* WORK REQUIRED *
In the data below, the answer is the run of lines from the line containing "All structures and binding changes" through the line containing "## Trial 1: Heavy 101 and light 92", both included; print it exactly and nothing else.

* SOURCE INFORMATION *
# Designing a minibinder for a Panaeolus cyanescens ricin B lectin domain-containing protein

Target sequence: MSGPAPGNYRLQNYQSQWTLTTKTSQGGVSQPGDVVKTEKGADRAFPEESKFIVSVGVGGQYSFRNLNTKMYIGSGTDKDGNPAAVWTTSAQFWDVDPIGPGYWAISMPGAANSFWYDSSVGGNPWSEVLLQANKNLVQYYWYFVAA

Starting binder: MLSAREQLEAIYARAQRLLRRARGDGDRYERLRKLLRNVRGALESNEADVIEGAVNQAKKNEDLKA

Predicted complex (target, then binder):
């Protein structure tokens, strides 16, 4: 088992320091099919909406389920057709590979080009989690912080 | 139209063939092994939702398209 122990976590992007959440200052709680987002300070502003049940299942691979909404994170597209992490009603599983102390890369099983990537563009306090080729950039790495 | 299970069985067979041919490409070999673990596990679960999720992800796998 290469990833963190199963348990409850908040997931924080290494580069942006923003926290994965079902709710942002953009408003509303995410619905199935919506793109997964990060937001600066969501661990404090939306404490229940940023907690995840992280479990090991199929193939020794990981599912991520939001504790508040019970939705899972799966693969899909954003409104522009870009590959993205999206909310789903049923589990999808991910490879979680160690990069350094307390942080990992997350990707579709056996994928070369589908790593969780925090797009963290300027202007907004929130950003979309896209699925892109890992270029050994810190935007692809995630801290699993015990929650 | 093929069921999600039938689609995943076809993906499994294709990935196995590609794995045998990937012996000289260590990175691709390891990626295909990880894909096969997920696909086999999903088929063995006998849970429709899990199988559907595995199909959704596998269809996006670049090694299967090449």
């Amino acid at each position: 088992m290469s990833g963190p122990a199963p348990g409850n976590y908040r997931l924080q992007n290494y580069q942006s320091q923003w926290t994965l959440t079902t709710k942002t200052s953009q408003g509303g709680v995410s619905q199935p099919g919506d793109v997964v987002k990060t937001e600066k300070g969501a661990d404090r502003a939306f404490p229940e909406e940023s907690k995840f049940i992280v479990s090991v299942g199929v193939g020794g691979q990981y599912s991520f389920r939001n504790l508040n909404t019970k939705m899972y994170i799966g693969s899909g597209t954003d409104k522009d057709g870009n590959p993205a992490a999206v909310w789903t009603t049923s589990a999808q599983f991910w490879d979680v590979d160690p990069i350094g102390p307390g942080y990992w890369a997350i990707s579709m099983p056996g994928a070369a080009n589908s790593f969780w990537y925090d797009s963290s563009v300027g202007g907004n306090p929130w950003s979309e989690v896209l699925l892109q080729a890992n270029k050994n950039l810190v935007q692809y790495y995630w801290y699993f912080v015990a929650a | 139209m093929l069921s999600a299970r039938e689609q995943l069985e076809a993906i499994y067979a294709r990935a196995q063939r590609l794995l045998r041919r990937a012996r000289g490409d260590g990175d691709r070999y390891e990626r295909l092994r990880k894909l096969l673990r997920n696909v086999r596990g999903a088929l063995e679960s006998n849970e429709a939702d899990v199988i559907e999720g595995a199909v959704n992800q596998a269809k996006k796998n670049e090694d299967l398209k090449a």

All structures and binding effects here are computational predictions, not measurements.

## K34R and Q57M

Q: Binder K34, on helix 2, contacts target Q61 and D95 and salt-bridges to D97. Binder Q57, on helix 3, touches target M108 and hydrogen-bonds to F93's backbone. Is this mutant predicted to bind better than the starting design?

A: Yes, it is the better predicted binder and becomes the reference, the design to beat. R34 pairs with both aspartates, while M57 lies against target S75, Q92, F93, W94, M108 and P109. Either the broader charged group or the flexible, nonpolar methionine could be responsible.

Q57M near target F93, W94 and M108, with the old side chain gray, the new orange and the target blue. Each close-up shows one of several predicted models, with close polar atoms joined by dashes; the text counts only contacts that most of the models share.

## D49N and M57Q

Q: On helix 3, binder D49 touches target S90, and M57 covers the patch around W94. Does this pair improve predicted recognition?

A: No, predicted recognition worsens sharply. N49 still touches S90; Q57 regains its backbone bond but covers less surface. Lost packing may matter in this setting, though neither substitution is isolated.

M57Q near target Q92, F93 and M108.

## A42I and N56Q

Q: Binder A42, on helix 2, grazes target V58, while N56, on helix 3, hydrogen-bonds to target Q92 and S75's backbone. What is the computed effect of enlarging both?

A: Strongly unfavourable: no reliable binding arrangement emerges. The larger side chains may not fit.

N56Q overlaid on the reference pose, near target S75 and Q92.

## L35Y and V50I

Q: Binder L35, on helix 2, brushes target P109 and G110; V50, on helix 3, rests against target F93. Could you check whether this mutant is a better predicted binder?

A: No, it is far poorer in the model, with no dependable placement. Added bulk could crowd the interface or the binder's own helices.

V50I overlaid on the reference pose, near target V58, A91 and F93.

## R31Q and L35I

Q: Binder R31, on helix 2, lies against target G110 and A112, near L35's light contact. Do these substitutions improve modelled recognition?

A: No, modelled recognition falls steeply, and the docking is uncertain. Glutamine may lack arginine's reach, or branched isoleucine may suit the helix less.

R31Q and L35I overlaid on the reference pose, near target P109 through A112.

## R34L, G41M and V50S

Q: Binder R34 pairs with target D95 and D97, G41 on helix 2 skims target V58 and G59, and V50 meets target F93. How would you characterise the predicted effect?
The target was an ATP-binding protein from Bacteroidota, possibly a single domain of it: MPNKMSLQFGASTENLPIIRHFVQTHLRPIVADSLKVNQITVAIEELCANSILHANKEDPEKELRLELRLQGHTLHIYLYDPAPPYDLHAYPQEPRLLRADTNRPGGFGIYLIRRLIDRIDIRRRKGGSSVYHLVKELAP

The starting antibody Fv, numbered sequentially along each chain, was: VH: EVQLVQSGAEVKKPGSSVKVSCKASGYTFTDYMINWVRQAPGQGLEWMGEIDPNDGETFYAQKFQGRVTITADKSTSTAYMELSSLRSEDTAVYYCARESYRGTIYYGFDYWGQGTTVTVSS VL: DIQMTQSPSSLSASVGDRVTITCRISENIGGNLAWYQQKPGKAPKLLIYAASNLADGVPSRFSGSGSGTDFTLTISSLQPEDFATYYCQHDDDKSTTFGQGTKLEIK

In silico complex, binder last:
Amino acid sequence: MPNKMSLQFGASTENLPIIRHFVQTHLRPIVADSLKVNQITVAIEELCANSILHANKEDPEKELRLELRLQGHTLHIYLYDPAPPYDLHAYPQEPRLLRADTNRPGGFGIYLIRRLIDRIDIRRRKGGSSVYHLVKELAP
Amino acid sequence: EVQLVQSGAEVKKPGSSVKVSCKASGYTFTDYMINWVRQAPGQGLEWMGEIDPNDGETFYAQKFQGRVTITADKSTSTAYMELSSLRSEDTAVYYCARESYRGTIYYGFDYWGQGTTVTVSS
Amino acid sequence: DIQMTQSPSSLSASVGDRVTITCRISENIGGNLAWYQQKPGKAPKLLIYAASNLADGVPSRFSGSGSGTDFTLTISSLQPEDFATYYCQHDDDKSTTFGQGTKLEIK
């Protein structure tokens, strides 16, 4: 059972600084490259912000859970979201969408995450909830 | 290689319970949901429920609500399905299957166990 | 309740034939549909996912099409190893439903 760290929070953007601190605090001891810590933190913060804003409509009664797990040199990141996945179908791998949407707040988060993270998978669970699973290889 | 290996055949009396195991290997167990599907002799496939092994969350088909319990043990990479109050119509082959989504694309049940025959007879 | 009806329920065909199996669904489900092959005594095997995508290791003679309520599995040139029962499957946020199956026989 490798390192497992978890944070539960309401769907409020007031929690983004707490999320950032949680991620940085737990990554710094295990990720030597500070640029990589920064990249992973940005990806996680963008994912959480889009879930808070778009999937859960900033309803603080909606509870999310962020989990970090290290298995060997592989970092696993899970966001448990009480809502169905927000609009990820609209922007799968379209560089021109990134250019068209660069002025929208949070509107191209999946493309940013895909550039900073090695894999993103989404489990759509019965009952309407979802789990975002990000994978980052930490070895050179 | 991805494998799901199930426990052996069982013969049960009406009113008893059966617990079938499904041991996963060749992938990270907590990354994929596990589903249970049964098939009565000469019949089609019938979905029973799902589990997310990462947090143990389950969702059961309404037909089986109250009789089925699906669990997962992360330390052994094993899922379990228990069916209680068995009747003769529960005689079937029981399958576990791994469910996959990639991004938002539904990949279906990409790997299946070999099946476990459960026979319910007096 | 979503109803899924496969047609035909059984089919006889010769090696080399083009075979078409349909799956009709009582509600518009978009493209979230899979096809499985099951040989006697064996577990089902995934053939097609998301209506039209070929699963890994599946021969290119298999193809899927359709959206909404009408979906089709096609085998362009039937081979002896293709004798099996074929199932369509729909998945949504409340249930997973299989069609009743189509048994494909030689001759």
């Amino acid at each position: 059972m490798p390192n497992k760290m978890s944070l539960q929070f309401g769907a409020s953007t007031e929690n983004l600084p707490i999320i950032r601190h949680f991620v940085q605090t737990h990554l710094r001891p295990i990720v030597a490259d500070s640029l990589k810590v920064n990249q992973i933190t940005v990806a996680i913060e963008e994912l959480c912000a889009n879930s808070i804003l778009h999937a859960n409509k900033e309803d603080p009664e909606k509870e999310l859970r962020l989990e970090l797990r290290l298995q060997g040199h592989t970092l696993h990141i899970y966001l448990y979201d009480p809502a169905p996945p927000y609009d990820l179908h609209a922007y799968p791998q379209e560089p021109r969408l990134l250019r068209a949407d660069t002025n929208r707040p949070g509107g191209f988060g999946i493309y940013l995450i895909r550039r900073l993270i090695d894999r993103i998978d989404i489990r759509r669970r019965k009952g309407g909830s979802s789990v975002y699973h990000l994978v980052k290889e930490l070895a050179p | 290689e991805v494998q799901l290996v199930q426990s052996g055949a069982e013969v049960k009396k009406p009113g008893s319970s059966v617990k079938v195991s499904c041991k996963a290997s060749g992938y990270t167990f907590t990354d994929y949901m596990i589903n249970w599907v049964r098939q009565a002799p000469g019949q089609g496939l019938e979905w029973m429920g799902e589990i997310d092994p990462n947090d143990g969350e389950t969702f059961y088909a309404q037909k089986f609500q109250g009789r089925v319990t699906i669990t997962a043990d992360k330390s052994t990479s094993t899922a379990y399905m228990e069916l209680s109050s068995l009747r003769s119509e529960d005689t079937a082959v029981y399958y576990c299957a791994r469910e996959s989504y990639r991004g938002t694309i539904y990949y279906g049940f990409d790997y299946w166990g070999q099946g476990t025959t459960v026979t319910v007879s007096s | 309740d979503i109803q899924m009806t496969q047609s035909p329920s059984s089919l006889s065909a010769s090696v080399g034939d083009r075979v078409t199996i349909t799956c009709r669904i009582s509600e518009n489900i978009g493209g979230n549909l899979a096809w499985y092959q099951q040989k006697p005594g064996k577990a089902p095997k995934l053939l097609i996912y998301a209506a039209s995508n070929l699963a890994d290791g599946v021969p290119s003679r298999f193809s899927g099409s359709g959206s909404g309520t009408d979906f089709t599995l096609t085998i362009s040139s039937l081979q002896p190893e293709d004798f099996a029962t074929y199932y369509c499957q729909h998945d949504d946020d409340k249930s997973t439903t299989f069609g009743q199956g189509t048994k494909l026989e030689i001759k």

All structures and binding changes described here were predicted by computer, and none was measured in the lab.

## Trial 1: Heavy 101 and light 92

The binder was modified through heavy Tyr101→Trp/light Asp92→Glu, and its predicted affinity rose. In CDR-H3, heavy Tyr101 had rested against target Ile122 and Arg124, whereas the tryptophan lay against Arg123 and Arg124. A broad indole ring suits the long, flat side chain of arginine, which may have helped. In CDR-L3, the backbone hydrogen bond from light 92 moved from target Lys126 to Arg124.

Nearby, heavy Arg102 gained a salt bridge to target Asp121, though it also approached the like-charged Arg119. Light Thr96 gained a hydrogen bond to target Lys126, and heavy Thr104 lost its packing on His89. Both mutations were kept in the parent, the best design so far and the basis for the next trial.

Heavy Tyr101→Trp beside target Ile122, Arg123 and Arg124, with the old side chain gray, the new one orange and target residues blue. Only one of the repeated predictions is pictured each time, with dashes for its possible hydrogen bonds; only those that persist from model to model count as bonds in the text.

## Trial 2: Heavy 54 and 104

* WRITTEN SOLUTION *
All structures and binding changes described here were predicted by computer, and none was measured in the lab.

## Trial 1: Heavy 101 and light 92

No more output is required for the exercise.